«Ela tinha descoberto a prodigiosa faculdade de expressão das mãos humanas, mil vezes mãos reveladoras que os olhos, porque elas não são, de modo algum, hábeis a mentir, deixam-se surpreender a cada minuto, ocupadas como estão com mil cuidados materiais, ao passo que o olhar, sentinela infatigável, vigia nas ameias das pálpebras... As mãos do pai, primeiro, pousadas nos joelhos, imóveis todas as noites, quase terríveis à luz de uma única lâmpada que faz dançar todas as sombras, com um punho cujo osso parece prestes a romper a pele, e aquele tufo de pêlos em cada articulação dos dedos enormes. As mãos do avô, também, que ela viu cruzadas sobre o ventre, ao fundo do quarto, um dia de verão, persianas fechadas, numa bruma de moscas invisíveis... As mãos destes jovens irmãos, tão depressa tornadas mãos de operários, mãos de homens. E ainda as mãos das mulheres da quinta, que cheiram a leite ácido (...). As da Madame bem mais pequenas, as pontas dos dedos picadas com pontos negros, da agulha... Mãos laboriosas, mãos trabalhadoras, que o repouso torna ridículas. E deste ridículo os pobres têm alguma consciência, porque furtam de propósito ao olhar as suas mãos desocupadas. Diz-se do trabalhador ao domingo que "não sabe que fazer às mãos", brincadeira cruel, pois ele não deve o pão de cada dia senão ao trabalho destas criadas».

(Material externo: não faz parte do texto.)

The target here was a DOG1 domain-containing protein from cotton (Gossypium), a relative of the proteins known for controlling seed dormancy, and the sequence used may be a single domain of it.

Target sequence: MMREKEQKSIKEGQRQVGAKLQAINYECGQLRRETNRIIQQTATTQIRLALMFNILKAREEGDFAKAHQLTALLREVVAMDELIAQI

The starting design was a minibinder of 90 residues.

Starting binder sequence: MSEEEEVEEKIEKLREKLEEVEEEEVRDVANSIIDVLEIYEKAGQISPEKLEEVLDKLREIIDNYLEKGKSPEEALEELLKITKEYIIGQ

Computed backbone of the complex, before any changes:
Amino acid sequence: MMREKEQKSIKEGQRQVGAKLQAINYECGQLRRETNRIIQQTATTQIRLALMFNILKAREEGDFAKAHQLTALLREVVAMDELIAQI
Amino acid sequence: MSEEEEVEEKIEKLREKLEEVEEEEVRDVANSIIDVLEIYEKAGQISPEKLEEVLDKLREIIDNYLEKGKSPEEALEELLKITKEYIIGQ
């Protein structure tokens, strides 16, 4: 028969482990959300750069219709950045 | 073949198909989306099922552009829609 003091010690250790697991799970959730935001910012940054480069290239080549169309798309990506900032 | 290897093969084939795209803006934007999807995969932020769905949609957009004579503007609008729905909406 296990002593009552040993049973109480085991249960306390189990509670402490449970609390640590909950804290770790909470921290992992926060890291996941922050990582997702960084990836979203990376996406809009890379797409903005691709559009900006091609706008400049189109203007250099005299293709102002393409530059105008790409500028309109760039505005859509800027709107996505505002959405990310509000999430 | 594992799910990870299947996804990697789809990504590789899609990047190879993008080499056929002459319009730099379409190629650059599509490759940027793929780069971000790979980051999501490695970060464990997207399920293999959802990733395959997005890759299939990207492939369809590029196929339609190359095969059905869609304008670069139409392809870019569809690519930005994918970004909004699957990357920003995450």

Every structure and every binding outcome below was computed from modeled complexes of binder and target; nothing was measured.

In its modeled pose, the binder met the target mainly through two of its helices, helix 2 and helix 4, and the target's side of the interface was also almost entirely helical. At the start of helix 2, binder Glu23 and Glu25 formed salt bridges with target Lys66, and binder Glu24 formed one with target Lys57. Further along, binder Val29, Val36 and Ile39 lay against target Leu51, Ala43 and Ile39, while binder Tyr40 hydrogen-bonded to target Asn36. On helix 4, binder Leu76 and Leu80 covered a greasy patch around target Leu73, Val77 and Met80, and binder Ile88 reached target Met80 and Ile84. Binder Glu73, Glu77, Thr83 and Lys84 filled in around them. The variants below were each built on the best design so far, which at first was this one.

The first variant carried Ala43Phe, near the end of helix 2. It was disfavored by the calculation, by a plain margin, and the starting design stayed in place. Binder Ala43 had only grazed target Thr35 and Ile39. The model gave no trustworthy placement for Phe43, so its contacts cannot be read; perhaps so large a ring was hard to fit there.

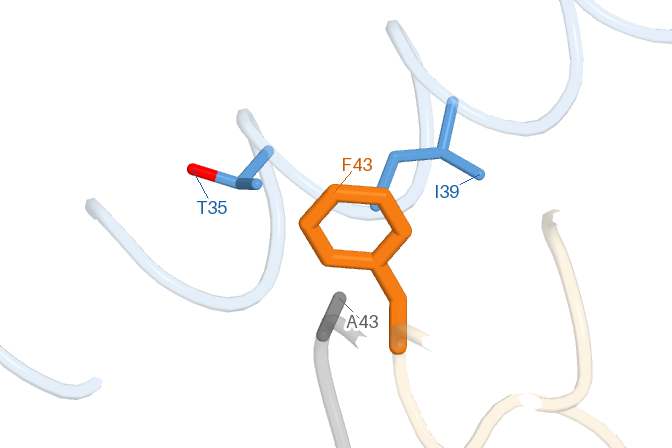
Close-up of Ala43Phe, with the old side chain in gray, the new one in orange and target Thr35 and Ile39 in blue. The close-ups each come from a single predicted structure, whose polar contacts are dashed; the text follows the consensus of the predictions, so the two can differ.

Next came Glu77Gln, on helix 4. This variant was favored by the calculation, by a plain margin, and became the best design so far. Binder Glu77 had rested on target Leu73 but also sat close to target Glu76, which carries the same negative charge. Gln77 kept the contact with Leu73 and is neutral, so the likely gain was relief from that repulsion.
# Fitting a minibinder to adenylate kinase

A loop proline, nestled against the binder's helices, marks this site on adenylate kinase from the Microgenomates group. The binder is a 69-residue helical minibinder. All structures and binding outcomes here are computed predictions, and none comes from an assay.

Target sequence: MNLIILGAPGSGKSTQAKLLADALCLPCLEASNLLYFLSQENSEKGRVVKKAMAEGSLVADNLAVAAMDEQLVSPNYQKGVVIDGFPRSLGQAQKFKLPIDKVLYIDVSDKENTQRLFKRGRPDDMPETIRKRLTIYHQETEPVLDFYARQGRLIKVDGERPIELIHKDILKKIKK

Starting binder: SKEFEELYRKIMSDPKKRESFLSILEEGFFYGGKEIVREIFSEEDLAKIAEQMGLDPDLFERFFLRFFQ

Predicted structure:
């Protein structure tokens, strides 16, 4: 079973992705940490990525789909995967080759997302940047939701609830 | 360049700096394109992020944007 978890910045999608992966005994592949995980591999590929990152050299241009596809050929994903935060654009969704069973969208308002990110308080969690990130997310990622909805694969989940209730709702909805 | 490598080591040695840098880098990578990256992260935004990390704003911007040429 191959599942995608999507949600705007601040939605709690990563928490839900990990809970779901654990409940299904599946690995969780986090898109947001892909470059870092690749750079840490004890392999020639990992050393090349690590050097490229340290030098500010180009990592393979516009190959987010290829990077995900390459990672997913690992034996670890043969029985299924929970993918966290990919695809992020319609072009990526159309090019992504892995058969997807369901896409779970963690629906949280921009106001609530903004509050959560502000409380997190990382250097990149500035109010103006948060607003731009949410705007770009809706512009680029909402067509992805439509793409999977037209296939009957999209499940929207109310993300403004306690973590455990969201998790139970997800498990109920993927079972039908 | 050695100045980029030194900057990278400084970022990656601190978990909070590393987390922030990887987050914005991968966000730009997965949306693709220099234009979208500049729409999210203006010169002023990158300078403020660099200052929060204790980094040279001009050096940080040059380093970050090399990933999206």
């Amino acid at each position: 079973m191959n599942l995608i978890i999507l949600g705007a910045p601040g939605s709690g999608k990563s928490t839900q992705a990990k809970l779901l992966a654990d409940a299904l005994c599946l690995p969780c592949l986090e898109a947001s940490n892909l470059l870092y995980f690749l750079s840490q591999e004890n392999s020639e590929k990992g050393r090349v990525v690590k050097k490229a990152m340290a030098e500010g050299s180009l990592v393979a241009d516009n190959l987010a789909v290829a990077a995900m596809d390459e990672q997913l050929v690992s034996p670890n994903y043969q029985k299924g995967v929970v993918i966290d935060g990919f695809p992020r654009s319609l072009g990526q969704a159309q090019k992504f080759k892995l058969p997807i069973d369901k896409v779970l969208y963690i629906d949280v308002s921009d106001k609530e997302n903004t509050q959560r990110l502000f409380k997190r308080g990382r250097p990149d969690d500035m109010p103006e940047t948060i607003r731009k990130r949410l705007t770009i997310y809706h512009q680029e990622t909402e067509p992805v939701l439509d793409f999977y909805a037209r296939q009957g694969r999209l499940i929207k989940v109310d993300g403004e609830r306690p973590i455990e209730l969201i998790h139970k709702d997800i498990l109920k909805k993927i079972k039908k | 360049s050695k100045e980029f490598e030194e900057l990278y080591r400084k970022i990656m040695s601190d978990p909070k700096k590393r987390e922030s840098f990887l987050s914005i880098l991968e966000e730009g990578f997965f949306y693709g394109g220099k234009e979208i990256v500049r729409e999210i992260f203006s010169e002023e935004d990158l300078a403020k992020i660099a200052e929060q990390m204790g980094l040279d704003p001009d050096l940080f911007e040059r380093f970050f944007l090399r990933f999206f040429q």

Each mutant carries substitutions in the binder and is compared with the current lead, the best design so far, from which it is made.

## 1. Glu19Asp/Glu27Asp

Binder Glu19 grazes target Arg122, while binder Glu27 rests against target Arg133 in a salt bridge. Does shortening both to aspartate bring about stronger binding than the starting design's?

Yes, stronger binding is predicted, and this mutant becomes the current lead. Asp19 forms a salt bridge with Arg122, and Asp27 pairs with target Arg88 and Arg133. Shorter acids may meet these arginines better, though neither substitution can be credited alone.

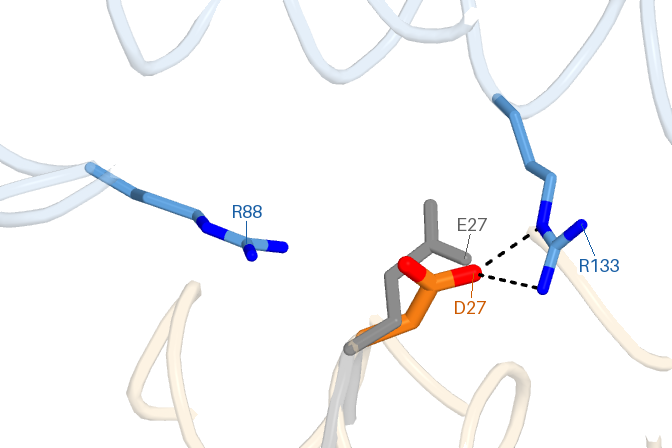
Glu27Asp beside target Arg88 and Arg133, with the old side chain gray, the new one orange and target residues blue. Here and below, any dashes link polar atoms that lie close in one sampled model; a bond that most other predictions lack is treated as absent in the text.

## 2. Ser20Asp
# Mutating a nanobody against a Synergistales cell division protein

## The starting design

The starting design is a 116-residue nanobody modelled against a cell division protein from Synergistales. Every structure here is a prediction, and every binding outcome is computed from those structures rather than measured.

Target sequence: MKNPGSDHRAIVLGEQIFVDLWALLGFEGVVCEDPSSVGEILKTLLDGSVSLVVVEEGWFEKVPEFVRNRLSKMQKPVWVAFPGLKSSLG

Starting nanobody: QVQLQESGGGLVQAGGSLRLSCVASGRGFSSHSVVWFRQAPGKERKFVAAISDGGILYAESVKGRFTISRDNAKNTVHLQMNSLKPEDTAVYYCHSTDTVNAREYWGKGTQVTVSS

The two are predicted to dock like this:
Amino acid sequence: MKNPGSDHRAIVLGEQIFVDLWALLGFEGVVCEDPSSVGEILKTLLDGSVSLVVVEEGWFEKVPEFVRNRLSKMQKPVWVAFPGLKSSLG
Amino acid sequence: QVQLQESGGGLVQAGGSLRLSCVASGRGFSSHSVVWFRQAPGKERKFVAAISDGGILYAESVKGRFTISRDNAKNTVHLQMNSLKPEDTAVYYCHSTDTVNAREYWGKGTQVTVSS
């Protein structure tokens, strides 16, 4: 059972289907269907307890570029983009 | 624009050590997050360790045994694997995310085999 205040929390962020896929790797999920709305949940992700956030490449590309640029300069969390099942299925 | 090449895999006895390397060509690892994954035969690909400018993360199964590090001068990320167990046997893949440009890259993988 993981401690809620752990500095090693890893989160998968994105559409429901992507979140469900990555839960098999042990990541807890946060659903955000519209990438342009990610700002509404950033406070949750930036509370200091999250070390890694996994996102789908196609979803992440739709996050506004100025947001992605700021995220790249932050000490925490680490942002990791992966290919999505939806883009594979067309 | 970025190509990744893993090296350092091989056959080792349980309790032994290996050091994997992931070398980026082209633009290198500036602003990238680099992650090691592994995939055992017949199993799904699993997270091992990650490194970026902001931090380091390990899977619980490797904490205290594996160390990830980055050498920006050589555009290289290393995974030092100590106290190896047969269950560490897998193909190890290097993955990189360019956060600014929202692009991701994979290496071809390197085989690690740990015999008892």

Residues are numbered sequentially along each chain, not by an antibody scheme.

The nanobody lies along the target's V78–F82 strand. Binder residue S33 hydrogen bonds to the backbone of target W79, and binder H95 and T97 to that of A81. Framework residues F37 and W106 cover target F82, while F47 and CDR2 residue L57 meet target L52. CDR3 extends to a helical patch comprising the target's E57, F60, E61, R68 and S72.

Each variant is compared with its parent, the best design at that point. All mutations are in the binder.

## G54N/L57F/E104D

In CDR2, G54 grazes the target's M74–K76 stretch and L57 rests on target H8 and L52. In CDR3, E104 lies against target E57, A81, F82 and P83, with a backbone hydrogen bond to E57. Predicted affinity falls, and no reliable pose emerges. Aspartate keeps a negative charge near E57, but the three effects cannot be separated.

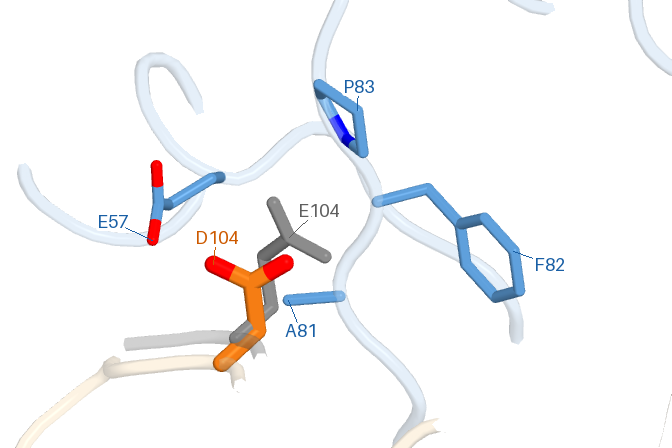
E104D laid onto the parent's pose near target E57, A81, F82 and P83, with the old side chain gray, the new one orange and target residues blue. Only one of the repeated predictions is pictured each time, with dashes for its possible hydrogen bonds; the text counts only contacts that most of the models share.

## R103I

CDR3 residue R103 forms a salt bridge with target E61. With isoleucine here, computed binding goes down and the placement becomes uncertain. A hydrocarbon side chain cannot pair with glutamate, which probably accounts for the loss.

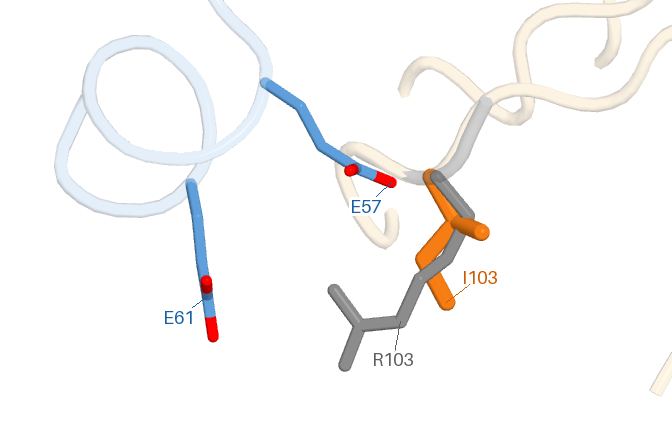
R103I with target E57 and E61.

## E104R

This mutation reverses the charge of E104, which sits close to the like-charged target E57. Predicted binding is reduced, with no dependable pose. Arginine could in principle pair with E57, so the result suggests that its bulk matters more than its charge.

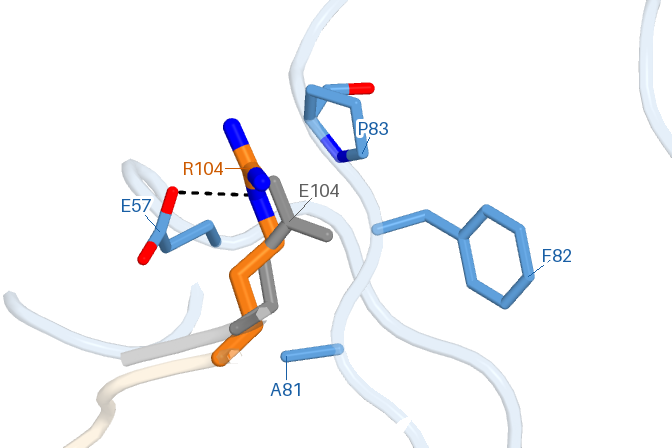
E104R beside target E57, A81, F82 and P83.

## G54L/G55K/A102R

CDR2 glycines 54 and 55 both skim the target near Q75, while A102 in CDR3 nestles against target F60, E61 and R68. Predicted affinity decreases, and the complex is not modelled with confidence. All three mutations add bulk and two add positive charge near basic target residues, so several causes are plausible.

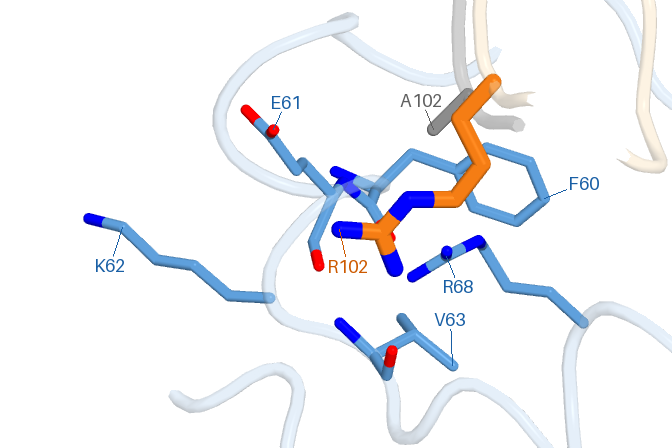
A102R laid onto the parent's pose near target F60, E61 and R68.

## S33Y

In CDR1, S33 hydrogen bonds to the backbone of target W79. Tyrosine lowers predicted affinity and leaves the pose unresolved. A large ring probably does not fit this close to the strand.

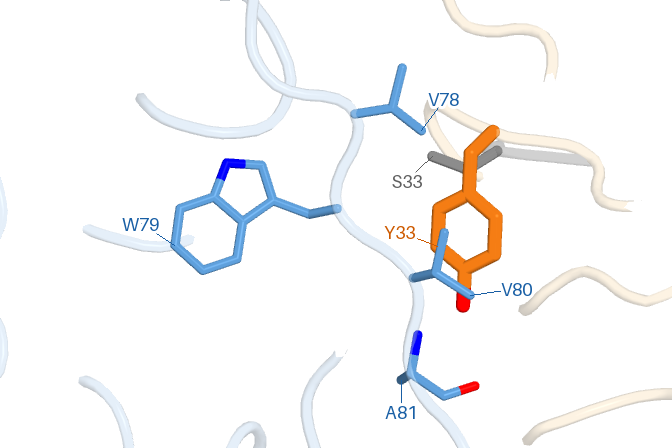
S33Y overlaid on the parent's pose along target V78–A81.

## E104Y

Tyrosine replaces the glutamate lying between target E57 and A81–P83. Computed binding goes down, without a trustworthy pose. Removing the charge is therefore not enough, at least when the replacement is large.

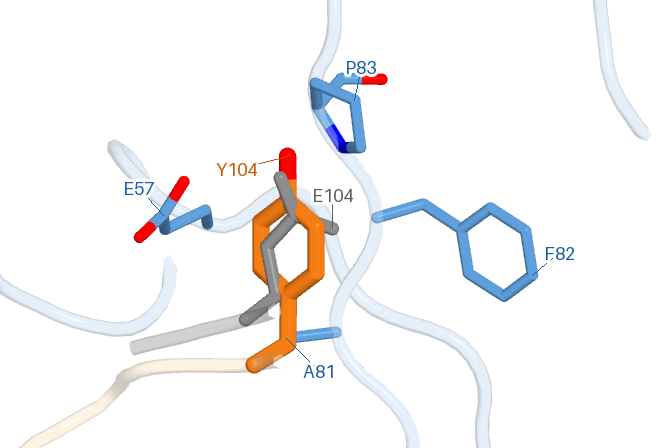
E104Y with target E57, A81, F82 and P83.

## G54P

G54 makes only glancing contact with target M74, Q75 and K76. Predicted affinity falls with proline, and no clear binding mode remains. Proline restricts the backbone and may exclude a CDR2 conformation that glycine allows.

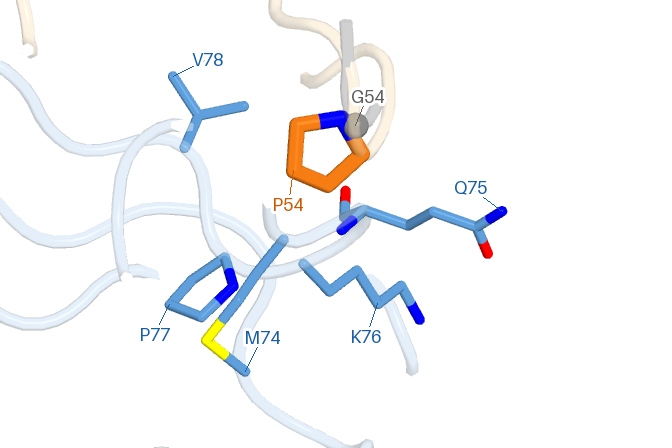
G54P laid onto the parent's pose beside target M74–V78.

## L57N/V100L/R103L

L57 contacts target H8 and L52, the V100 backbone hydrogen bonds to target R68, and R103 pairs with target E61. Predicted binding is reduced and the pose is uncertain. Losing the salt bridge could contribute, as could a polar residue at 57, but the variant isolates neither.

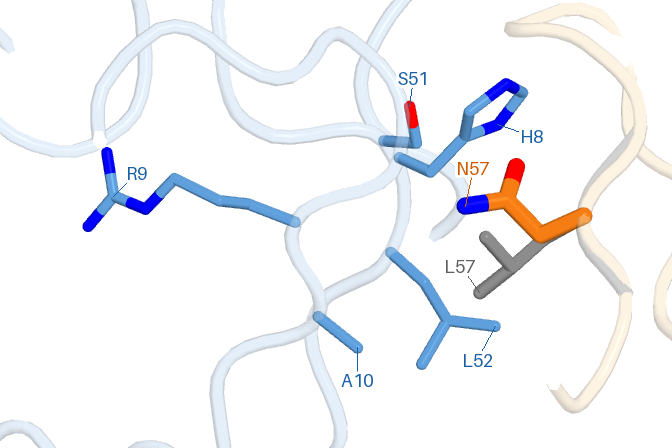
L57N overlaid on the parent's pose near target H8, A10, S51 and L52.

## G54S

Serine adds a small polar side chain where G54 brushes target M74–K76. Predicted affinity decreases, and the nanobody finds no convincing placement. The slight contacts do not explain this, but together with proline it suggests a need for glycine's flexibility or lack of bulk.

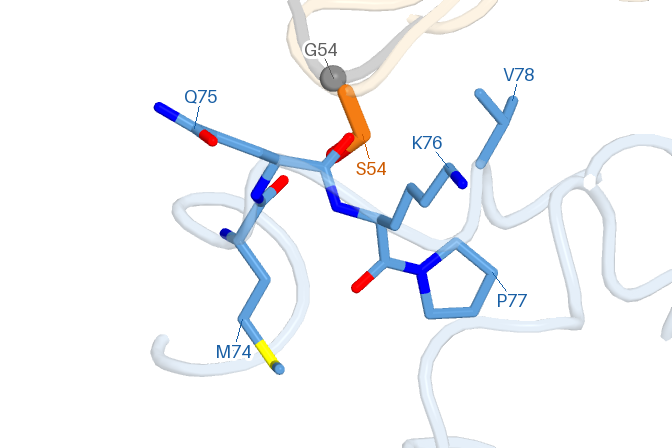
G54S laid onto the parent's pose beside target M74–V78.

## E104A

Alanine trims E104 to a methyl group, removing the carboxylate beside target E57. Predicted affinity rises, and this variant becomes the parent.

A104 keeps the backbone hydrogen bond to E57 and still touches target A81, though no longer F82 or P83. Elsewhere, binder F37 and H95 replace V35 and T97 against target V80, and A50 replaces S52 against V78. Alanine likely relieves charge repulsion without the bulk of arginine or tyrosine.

G. Bernanos, La Nouvelle Histoire de Mouchette
(Adam Martinakis)
É um texto escrito na primeira metade do século XX por um autor francês, mas que me parece cada vez mais próximo do País que temos nesta primeira metade do século XXI. Será completamente incompreensível aos olhos de Passos Coelho, Portas, Gaspar ou Cavaco. Porque as mãos destes homens apenas se ocupam em tirar das mãos dos outros a dignidade do seu trabalho. E repetem-lhes que aquelas mãos têm vivido acima das possibilidades.
(a tradução do excerto é da autoria do meu querido professor João Maria André, que o trouxe para uma das suas generosas conferências, e que reencontrei agora nos papéis que guardo.)